¹Department of Biotechnology, Prathyusha Engineering College Poonamalle Tiruvallur Road-602025

²Centre for Drug Discovery and Development, Sathyabama Institute for Science and Technology (Deemed to be University), Chennai 600119.

³California University of Science and Medicine, School of Medicine, CA, USA.

⁴Musculoskeletal Disease Research Laboratory US Department of Veteran Affairs, Loma Linda CA, USA.

Corresponding author email: jerrine.jj@gmail.com

Article Publishing History

INTRODUCTION

Medicinal plants have a key role in combating human health issues since the Stone Age. They act as restorative, defensive and supportive agents for human body. The World Health Organization (WHO) reports revealed that 80% of populations in Asian and African countries rely on traditional medicines for primary health care necessities (Kim et al., 2012). A pivotal role of plants in the health scenario is attributed to bioactive compounds, which could delay or inhibit the inception of degenerative diseases and increase life expectancy (Jagadish et al., 200, Lakkadi et al 2018, Korkina et al., 2018 Aleksandra et al 2020).
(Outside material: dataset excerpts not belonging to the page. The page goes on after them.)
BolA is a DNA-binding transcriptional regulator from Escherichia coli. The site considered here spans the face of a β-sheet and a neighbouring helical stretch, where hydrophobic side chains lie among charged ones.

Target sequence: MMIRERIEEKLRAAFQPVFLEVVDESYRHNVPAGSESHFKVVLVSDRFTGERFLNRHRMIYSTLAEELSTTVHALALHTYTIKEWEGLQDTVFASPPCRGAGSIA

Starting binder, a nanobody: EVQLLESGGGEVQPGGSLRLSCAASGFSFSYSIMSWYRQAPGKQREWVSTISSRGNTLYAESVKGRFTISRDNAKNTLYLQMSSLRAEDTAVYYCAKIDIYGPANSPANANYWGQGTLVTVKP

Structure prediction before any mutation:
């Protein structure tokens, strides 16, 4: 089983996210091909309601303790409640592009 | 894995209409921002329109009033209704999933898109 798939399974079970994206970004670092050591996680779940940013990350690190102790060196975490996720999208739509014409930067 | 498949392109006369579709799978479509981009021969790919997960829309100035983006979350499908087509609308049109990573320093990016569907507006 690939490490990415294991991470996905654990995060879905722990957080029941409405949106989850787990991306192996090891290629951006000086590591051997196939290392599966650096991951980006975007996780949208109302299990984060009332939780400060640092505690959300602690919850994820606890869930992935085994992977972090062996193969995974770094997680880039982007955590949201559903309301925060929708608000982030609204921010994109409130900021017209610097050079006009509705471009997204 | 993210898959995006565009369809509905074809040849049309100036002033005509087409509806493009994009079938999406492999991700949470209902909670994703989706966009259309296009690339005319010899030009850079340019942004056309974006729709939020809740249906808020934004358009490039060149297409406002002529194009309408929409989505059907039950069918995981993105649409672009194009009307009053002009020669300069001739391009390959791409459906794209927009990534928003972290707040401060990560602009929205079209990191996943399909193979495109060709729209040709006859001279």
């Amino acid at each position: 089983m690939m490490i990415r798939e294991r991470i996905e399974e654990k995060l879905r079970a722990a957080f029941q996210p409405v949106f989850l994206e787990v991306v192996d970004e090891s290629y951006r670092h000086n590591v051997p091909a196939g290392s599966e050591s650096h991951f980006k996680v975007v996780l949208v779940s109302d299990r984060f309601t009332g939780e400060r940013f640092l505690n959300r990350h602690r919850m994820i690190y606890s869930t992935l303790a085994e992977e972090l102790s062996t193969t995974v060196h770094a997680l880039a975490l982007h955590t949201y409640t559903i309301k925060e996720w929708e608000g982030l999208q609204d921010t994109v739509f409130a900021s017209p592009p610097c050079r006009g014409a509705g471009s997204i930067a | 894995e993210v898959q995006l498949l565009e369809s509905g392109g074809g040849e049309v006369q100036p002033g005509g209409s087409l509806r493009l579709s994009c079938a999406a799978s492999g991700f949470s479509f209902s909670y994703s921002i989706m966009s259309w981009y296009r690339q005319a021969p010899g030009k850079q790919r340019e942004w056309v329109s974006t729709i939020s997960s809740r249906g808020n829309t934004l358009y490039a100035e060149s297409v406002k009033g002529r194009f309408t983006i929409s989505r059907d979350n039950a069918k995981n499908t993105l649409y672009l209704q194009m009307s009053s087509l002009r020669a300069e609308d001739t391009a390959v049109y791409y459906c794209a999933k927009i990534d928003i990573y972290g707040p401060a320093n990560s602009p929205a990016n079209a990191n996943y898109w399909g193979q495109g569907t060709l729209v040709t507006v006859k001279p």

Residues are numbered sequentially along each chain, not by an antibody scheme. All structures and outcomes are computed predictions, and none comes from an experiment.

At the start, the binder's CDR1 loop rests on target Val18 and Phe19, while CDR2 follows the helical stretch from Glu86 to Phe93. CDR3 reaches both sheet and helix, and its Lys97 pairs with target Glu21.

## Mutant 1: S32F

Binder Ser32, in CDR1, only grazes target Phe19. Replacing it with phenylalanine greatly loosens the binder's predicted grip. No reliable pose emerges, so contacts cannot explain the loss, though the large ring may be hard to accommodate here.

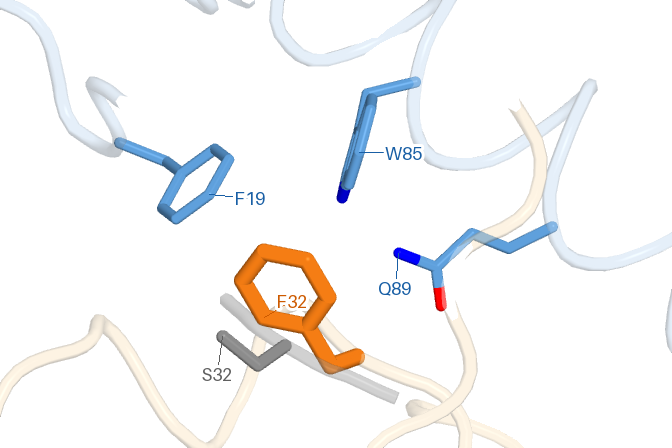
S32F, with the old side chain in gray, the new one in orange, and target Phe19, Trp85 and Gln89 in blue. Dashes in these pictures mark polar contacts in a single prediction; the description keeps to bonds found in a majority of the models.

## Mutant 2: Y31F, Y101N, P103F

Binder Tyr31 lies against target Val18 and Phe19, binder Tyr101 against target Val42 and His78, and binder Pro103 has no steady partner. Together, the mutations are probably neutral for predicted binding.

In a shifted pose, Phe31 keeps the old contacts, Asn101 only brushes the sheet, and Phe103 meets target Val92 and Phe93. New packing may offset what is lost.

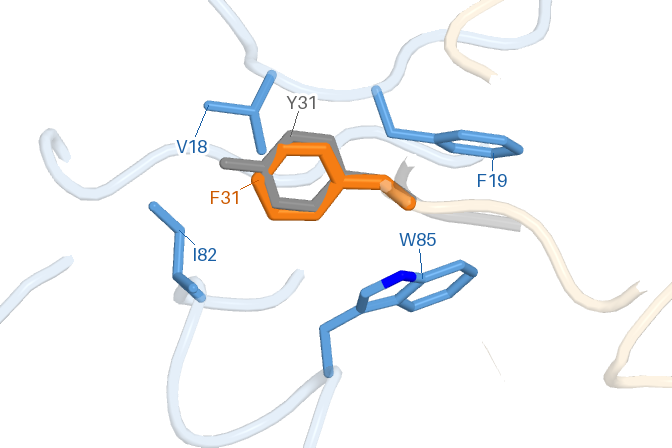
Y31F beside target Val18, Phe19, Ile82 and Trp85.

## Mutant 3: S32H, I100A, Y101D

Antioxidant medicinal plants, including phenolic and flavonoid are considered beneficial because of their protective actions in diseases as cancer. Phenol and flavonoids have been showed a wide range of biological activities (Bravo et al., 1998), including anticarcinogenic actions. Most of the beneficial health effects of flavonoids are attributed to their antioxidant and chelating abilities. Over product ion of reactive oxygen species (ROS) has shown to have detrimental effects on human health leading to cell/tissue damage and degenerative disorders such as inflammation, cardiovascular and neurogenic diseases, cancer, and aging related disorders. Many reports suggest that ROS are principal mediators of apoptosis (Simbula et al., 2007, Korkina, et al., 2018 Aleksandra et al 2020).
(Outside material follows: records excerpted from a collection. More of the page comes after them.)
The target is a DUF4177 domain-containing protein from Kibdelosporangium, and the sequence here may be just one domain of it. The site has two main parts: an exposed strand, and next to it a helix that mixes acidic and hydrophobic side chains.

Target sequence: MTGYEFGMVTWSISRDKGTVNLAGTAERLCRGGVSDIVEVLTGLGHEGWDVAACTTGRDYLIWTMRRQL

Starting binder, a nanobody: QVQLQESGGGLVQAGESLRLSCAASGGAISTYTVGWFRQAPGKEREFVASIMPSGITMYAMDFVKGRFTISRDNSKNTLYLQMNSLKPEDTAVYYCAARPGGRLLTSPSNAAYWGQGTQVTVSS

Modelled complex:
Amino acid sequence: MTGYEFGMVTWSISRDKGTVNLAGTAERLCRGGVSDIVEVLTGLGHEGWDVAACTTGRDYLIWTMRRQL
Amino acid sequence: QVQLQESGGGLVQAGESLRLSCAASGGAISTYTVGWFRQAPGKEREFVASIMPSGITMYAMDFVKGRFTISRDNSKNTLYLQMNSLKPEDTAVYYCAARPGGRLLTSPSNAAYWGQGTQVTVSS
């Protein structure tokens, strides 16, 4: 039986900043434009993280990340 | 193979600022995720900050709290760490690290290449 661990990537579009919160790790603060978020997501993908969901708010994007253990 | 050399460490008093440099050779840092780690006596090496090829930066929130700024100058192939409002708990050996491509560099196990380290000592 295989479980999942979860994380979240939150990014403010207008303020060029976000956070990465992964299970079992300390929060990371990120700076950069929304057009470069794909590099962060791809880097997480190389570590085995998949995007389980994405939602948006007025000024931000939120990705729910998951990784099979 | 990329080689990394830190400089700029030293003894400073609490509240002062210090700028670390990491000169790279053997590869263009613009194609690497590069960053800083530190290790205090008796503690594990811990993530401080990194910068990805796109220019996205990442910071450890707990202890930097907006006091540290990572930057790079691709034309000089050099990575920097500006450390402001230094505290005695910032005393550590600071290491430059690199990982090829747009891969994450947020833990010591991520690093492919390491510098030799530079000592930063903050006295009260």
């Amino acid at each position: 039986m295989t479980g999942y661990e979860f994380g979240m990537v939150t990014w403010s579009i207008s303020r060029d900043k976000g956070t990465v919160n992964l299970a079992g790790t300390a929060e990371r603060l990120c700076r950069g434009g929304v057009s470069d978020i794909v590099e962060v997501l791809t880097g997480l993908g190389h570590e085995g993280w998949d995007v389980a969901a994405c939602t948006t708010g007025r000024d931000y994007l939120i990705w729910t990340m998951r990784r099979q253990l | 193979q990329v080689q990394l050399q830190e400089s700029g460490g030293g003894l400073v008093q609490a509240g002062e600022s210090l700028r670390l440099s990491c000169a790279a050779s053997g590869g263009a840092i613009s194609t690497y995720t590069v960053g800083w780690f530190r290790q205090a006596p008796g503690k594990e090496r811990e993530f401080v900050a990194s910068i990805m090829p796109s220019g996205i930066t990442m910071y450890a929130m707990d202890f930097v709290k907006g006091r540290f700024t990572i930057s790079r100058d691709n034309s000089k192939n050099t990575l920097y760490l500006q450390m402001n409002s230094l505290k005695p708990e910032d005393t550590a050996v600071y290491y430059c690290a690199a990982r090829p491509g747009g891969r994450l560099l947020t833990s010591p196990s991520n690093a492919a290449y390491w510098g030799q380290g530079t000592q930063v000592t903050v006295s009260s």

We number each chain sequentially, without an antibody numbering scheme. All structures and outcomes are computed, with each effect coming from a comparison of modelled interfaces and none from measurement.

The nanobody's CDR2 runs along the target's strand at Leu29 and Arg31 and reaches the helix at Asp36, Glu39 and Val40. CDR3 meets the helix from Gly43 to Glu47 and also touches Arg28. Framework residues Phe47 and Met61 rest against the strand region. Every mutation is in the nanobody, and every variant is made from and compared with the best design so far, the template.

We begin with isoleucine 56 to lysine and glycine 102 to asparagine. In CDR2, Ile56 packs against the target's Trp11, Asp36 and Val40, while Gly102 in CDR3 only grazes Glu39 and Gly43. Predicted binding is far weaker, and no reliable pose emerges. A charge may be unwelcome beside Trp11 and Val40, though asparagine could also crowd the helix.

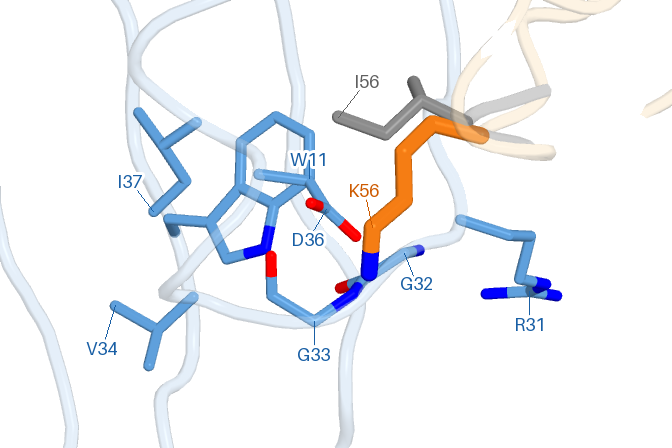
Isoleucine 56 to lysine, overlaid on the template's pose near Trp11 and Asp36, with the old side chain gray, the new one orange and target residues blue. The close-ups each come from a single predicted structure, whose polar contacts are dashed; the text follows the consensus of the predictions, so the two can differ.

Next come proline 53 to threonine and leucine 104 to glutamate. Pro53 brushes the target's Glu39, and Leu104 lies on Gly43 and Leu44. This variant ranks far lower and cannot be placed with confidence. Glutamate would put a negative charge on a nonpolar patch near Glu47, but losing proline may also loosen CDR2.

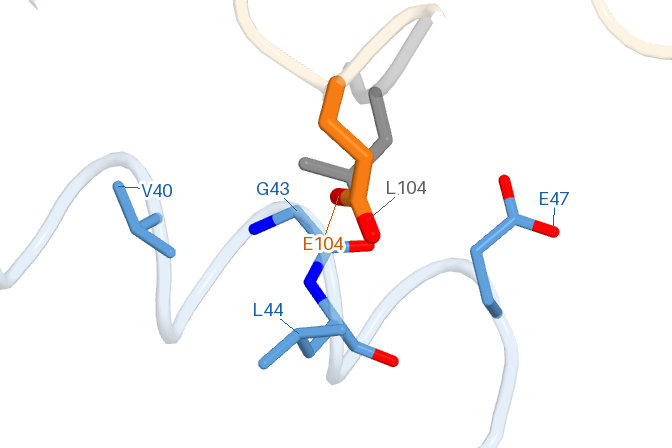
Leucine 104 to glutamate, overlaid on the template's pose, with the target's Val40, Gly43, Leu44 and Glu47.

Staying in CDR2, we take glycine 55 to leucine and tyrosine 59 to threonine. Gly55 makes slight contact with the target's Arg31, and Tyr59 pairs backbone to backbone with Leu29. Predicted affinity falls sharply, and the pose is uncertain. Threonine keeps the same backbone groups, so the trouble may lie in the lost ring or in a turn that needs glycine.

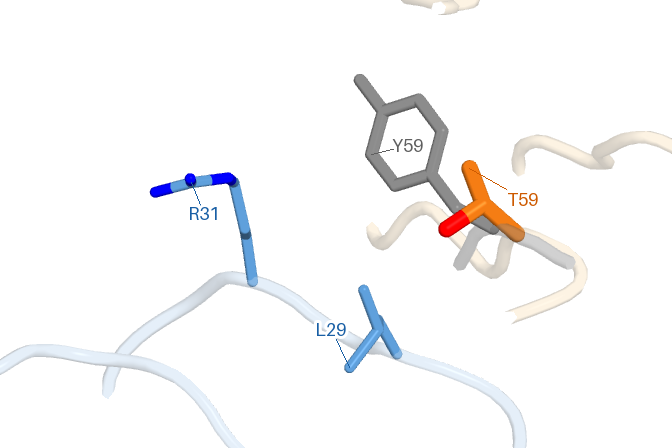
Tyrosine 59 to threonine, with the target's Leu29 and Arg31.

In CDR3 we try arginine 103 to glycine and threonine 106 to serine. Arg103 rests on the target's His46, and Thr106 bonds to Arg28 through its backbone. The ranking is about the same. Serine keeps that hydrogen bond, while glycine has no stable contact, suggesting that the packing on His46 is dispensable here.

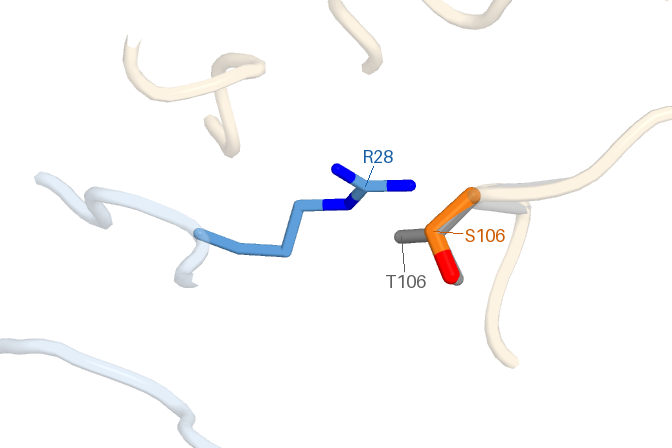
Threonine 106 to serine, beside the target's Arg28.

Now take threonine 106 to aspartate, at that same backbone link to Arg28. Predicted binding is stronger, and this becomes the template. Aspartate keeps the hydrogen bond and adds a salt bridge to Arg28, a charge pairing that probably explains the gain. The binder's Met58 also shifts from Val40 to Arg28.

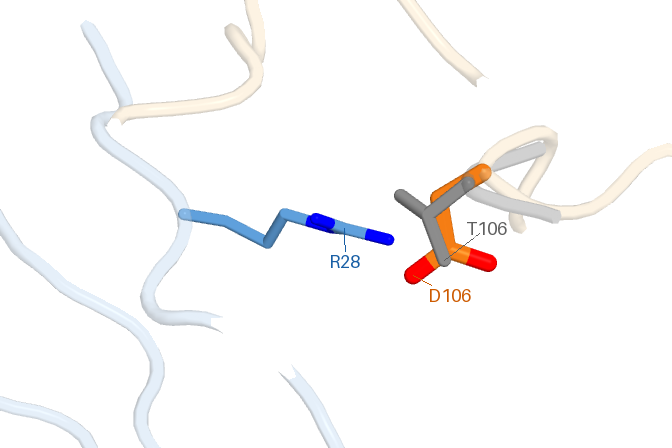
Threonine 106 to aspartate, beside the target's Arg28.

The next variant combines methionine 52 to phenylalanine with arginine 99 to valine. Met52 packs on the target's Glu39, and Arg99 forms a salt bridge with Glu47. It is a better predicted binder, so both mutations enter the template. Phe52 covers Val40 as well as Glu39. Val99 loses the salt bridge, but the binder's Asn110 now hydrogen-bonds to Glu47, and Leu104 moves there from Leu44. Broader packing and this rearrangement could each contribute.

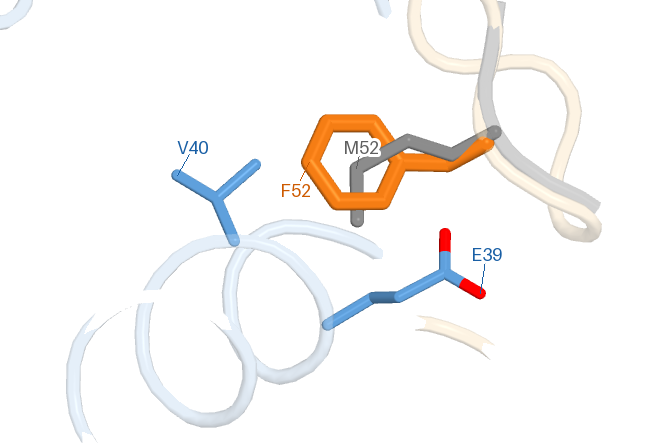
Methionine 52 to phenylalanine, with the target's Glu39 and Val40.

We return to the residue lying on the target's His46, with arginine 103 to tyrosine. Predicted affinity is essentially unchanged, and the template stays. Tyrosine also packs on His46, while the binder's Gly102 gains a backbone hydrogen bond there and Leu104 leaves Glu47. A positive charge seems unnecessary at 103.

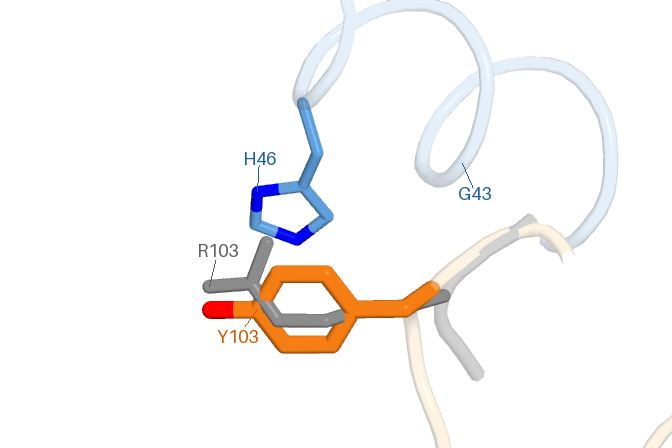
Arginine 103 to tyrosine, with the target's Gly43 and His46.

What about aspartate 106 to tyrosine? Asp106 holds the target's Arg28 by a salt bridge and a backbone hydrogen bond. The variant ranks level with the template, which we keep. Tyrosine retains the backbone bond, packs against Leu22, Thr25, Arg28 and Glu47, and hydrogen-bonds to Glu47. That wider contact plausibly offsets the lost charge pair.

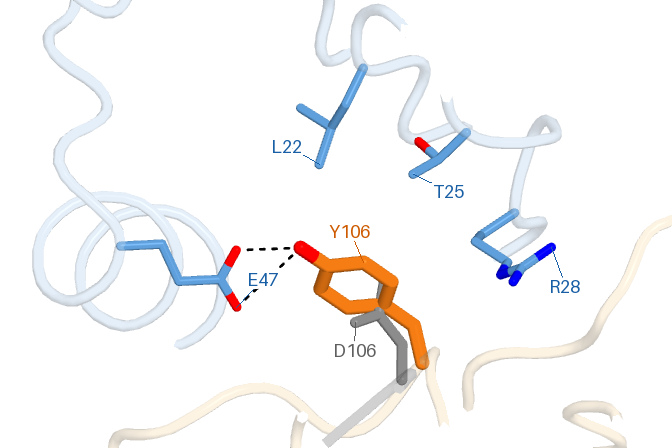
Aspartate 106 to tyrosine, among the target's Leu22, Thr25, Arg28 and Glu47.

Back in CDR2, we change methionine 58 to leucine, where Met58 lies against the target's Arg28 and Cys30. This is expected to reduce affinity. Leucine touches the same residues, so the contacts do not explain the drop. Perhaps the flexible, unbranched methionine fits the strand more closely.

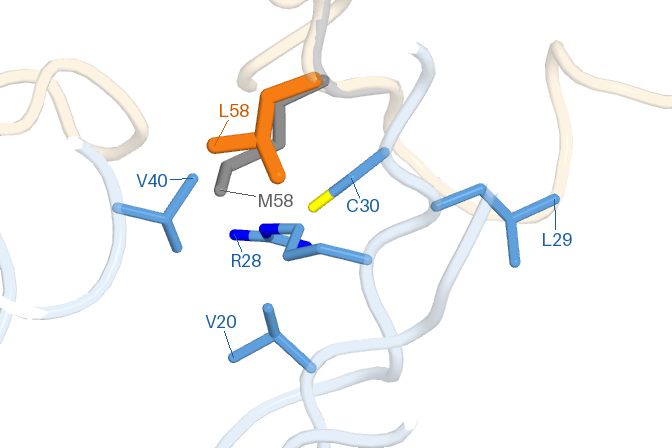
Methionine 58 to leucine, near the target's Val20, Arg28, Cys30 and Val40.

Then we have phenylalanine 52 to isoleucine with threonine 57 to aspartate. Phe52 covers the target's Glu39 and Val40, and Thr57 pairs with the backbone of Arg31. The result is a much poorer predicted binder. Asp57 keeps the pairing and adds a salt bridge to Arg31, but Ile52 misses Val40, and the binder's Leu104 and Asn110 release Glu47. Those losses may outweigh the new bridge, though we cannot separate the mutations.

Antioxidants are added to food to slow the rate of oxidation and, if used properly, they can extend the length life of the food. ROS are produced by mitochondrial electron transfer processes and cytochrome P450 systems in hepatocytes (Robertaet al., 2005). Human hepatoma cell line (HepG2) is quite suitable for cytotoxicity evaluation due to the quality and stability of its enzymes and metabolic background (Ossenieet al., 2000). Many biological, chemical, and physical agents can generate inflammation with increased danger of human cancers (Nadia et al., 2016) many studies are currently going to develop inhibitors from medicinal plants to prevent or cure chronic inflammatory conditions for minimal side effects (Ashraf  et al.,2016).Among the numerous traditional medicinal herbs, Psidiumguajava L. (Myrtaceae), commonly known as guava, has long been used in folk medicines as a therapeutic agent for the treatment of a number of diseases (Venkatachalam et al., 2012). The main constituents of Psidium guajava leaf extract are a variety of polyphenolics, flavonoids and triterpenoids, (Korkina et al., 2018 Aleksandra et al 2020).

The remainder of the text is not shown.